Photo by Leio McLaren (@leiomclaren) on Unsplash

First though a few high-level points:

  • Needless to say, every situation is different. Below I’m really talking about startups between Seed – Series B. After that, there’s often enough people around the table to manage the loss/transition of a GP/Board Member (even if it sucks).
  • Founders (and the other investors) should focus on derisking the downside in these scenarios, not pushing for their own self-interests. It’s the COMPANY that’s being put at risk.
  • It really helps if you are able to remain in contact with the former Partner or have another trusted backchannel at their fund, even if that backchannel is a more junior professional.
  • You’ll often need the support – both structurally and symbolically – of some other investors on the cap table to make the case for some of the ideas below to work. Such as Homebrew 🙂

Okay, time for some game theory. A lot of what happens next is tied to the firm’s perspective on whether you’re going to be a meaningful investment or not (and how much their reputation is tied into your company). Basically they’re either Bullish, Written It Down/Off or Too Early To Tell.

BULLISH aka YOU ARE ABSOLUTELY KILLING IT: You’ll get the sense because the rest of the firm immediately is overly attentive to your needs, wanting to make sure there’s a ton of goodwill. In these cases you can usually negotiate who you want as a Board member from their partnership and if for some reason there isn’t a GP you feel comfortable with, even discuss a Board Partner scenario, where a mutually agreed industry exec/CEO from their network takes their seat on their behalf (but this is higher degree of difficulty). If the reason for your partner leaving was some sort of change in firm strategy or scandal and you just don’t want to be associated with the entity, you can sometimes get the firm to sell into the next financing to the point where they’re not the largest shareholder any longer, etc (but again, degree of difficulty here is expert-level).
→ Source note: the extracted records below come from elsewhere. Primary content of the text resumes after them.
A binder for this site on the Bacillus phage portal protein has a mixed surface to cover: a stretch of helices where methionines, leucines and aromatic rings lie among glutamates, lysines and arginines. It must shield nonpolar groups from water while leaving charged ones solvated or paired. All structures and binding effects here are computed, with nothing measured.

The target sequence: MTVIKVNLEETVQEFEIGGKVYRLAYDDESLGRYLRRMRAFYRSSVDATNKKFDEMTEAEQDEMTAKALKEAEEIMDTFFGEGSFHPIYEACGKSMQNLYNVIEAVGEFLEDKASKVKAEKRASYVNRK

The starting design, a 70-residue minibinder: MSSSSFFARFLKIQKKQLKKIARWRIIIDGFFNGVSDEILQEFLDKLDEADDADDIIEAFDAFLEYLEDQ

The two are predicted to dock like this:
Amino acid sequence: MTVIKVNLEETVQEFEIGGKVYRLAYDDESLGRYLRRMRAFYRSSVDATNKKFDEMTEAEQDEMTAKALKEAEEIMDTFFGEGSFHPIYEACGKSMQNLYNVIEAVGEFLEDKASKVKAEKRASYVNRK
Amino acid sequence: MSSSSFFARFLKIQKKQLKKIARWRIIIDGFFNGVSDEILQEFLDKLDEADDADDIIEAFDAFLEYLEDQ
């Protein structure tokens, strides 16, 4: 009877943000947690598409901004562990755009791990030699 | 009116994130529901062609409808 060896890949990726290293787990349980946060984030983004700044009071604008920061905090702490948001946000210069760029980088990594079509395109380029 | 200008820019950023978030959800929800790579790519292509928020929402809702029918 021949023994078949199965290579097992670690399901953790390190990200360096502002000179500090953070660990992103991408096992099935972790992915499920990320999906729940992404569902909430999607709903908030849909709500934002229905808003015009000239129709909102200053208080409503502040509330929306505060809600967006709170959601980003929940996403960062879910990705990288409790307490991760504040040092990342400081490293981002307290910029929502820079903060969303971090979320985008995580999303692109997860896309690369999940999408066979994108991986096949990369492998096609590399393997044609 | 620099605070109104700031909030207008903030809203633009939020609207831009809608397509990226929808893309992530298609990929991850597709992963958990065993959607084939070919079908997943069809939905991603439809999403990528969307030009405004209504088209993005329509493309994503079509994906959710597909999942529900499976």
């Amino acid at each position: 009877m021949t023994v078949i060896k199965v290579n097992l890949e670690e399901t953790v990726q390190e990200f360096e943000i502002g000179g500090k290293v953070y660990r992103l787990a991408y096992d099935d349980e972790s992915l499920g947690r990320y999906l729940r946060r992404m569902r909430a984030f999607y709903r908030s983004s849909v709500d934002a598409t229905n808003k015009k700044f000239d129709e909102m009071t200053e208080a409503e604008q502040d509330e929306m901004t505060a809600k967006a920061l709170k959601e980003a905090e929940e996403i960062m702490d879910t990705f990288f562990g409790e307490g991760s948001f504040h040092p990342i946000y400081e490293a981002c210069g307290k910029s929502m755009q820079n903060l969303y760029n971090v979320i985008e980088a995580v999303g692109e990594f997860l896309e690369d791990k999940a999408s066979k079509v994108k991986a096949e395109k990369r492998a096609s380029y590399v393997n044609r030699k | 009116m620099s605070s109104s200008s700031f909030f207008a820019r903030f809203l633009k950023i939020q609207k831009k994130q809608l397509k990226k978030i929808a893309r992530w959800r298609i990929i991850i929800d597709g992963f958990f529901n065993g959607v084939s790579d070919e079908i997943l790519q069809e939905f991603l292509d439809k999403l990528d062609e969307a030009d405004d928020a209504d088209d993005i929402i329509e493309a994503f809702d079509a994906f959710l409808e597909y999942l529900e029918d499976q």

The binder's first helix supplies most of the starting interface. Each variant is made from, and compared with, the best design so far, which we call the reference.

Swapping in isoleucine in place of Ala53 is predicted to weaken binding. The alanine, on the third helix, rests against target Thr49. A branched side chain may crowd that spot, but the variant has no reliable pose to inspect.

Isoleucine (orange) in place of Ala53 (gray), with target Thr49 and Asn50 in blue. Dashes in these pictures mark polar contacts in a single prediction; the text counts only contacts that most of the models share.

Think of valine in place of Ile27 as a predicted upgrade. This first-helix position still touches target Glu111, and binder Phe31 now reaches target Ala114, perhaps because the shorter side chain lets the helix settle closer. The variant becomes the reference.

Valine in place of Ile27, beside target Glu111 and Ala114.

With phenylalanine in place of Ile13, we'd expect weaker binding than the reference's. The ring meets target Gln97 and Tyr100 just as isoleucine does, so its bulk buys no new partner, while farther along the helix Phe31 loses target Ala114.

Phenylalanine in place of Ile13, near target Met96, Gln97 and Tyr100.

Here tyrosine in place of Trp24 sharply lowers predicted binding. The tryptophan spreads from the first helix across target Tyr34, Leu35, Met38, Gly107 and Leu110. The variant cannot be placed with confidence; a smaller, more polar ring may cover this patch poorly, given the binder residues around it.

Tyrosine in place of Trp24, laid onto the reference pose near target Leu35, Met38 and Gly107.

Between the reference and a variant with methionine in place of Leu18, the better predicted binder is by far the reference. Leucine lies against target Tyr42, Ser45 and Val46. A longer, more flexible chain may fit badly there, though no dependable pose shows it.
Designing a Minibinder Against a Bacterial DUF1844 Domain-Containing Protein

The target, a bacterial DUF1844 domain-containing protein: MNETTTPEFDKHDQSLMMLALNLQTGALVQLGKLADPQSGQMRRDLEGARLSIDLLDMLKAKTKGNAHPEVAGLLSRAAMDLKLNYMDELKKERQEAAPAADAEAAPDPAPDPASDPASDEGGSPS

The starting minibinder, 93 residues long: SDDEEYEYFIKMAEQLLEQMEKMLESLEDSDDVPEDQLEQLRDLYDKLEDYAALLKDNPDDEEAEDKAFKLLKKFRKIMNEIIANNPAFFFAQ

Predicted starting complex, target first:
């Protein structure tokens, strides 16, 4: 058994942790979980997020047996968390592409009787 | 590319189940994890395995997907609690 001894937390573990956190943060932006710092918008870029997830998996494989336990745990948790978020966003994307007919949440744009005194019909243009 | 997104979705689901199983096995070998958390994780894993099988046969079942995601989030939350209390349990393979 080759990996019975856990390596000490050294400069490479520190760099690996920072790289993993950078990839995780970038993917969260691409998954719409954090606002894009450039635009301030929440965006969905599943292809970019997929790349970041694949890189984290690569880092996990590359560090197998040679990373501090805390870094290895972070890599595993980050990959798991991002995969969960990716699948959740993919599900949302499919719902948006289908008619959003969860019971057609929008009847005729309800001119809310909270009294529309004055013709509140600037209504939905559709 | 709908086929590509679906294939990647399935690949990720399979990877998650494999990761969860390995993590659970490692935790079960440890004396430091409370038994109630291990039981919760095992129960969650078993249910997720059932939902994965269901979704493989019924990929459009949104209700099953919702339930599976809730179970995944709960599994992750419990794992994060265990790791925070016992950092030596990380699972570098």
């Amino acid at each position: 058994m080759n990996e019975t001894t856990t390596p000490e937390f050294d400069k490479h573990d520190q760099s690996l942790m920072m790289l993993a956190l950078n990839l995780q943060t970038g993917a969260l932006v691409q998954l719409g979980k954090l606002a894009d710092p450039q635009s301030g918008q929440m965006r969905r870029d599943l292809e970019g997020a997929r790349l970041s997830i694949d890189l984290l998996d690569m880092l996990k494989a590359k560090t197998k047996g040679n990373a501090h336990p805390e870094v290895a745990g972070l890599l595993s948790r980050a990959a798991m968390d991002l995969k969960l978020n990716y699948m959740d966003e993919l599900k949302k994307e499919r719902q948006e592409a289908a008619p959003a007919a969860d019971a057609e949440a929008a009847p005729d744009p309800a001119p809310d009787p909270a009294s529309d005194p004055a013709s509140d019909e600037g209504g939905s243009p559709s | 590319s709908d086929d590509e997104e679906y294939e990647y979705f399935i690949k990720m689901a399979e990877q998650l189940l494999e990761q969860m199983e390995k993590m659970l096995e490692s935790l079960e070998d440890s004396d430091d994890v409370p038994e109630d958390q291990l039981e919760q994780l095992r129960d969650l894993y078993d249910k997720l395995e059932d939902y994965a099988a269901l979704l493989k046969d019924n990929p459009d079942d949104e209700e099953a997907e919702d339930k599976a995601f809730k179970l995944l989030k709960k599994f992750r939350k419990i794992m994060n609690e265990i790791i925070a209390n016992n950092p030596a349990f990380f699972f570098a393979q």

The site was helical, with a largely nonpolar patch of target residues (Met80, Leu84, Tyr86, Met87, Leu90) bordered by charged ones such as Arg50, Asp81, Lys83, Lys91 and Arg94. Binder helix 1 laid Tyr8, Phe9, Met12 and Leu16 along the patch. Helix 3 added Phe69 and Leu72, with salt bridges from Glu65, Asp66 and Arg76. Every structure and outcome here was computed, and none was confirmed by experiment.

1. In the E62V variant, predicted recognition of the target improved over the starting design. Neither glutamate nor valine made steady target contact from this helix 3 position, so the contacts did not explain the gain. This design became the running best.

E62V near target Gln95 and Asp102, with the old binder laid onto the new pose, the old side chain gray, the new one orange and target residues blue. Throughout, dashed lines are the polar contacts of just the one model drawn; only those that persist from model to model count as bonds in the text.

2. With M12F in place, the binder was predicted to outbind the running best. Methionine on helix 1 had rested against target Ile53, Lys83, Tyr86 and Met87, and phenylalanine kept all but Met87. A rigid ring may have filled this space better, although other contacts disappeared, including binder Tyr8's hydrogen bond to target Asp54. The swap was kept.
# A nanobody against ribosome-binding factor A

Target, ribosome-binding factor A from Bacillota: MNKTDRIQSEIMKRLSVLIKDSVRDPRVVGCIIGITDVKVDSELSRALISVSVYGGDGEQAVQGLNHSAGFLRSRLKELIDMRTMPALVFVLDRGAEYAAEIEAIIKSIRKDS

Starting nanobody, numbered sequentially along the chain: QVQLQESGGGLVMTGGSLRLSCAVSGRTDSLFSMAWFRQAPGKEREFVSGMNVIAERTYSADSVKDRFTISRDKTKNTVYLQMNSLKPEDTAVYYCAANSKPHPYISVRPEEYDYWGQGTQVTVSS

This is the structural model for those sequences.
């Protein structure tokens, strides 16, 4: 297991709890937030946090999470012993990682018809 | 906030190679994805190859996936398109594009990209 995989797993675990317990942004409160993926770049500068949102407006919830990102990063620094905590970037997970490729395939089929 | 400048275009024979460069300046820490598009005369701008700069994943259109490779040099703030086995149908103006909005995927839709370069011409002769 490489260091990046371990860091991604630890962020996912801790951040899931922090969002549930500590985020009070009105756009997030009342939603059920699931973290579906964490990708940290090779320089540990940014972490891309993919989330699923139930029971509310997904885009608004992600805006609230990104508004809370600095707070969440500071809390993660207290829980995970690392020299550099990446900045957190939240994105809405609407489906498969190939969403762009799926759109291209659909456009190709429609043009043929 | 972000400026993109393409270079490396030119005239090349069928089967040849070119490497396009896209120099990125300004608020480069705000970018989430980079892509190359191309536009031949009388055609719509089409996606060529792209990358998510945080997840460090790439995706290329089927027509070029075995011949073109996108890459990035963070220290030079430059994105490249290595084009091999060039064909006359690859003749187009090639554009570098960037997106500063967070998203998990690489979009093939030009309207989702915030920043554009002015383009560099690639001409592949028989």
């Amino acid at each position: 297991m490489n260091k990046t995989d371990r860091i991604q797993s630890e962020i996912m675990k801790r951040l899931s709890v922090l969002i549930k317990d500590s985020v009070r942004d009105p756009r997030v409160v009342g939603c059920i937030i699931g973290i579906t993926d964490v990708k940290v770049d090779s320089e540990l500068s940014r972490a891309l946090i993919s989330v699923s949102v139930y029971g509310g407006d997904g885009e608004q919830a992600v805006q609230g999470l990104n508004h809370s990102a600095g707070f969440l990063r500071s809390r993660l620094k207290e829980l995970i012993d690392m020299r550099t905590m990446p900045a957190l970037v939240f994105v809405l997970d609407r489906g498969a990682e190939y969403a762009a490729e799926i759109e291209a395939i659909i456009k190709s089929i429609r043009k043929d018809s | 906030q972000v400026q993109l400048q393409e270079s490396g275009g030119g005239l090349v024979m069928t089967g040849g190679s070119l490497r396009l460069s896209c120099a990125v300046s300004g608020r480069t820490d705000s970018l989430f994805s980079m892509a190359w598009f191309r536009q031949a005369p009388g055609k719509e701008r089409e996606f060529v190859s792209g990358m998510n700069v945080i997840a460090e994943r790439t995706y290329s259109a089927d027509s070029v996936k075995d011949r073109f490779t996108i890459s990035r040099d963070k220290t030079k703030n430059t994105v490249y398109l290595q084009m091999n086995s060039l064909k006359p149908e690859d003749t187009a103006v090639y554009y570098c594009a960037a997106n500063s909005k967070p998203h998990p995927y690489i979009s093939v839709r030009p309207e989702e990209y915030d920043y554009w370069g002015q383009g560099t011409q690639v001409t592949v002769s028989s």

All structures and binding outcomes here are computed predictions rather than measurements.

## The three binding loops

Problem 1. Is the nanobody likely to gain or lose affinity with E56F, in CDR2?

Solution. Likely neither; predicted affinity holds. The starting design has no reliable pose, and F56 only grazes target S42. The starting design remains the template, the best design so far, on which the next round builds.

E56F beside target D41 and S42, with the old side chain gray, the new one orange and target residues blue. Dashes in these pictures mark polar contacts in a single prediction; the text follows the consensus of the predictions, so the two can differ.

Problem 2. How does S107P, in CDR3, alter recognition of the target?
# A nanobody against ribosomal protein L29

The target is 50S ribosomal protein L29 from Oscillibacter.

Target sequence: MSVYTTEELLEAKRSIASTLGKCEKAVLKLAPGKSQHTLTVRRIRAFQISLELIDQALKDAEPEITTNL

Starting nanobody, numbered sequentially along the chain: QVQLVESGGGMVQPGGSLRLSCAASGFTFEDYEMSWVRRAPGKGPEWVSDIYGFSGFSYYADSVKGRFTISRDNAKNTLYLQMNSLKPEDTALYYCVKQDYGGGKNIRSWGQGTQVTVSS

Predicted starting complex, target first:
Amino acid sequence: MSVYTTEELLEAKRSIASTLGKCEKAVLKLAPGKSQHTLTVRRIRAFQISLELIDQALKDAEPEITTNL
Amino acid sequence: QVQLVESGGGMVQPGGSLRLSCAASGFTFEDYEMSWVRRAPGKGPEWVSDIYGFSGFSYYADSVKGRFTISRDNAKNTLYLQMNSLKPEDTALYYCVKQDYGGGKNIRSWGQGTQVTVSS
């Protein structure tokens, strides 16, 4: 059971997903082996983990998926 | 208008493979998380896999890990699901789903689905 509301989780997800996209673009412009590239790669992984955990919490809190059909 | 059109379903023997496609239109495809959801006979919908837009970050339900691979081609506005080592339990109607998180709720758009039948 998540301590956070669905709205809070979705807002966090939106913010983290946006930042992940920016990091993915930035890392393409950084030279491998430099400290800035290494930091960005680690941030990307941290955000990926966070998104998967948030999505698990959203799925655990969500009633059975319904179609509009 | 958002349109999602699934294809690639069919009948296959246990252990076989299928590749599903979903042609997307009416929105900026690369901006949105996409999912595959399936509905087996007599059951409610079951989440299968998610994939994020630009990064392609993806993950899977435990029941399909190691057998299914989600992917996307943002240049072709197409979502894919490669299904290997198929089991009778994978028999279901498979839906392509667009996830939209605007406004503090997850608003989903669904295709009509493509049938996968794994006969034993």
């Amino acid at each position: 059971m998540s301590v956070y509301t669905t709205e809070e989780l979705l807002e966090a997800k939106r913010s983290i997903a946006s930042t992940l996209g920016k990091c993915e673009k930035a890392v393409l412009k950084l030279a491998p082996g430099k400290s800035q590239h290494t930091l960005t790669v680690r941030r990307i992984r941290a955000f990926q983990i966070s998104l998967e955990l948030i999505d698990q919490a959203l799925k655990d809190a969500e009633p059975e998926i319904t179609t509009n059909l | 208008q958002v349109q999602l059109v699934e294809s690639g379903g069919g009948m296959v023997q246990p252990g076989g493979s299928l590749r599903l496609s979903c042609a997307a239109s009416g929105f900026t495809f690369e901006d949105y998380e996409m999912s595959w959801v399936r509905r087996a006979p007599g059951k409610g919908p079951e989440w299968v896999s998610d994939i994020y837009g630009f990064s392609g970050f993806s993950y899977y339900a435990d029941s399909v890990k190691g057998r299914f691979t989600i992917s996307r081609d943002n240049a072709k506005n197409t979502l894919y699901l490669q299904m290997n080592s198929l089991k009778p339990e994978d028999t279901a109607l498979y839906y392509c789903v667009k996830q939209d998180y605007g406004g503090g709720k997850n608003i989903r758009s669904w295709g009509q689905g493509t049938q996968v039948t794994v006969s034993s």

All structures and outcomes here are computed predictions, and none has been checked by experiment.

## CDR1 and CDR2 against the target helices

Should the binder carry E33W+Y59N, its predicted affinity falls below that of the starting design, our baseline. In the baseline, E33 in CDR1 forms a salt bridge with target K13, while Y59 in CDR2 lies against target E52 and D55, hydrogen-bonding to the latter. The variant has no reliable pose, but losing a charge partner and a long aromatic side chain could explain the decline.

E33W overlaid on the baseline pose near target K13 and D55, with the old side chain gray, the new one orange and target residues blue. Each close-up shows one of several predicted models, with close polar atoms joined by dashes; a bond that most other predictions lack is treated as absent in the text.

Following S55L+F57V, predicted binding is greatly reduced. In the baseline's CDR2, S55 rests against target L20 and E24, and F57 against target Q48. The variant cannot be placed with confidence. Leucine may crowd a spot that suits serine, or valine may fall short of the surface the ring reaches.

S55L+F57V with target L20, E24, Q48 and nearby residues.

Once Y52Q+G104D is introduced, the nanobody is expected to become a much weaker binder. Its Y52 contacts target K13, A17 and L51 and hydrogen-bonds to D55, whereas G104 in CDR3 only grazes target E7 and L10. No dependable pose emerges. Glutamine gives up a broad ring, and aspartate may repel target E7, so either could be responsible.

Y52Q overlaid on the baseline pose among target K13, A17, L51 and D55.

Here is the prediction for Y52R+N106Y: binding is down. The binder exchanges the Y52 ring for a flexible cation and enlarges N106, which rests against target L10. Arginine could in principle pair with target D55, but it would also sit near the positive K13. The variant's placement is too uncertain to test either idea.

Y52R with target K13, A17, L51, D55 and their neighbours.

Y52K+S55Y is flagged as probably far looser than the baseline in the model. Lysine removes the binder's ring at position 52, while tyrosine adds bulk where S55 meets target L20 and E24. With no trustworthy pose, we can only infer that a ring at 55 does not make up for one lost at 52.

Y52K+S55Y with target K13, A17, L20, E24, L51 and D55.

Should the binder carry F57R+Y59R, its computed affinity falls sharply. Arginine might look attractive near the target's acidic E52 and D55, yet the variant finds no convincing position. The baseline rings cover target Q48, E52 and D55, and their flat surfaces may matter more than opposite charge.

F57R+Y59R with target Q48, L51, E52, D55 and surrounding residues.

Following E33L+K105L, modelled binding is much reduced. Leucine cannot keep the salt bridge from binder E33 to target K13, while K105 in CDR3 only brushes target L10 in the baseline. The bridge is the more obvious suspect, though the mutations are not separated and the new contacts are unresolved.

WRITTEN YOU OFF: In these cases you’re gonna have almost no hope of getting a new, engaged GP on to your Board. Most likely either a junior representative or a GP that’s assigned to “clean up/wind down,” whether they’ve communicated that to you proactively or not. In these cases you are still basically looking at the options listed below under “Too Early To Tell” but with a very high degree of difficulty. Given that reality, the CEO probably needs to be very direct – challenge the firm to let you know under what circumstance they’d consider additional funding, and if the answer is “never,” try to negotiate them off the Board.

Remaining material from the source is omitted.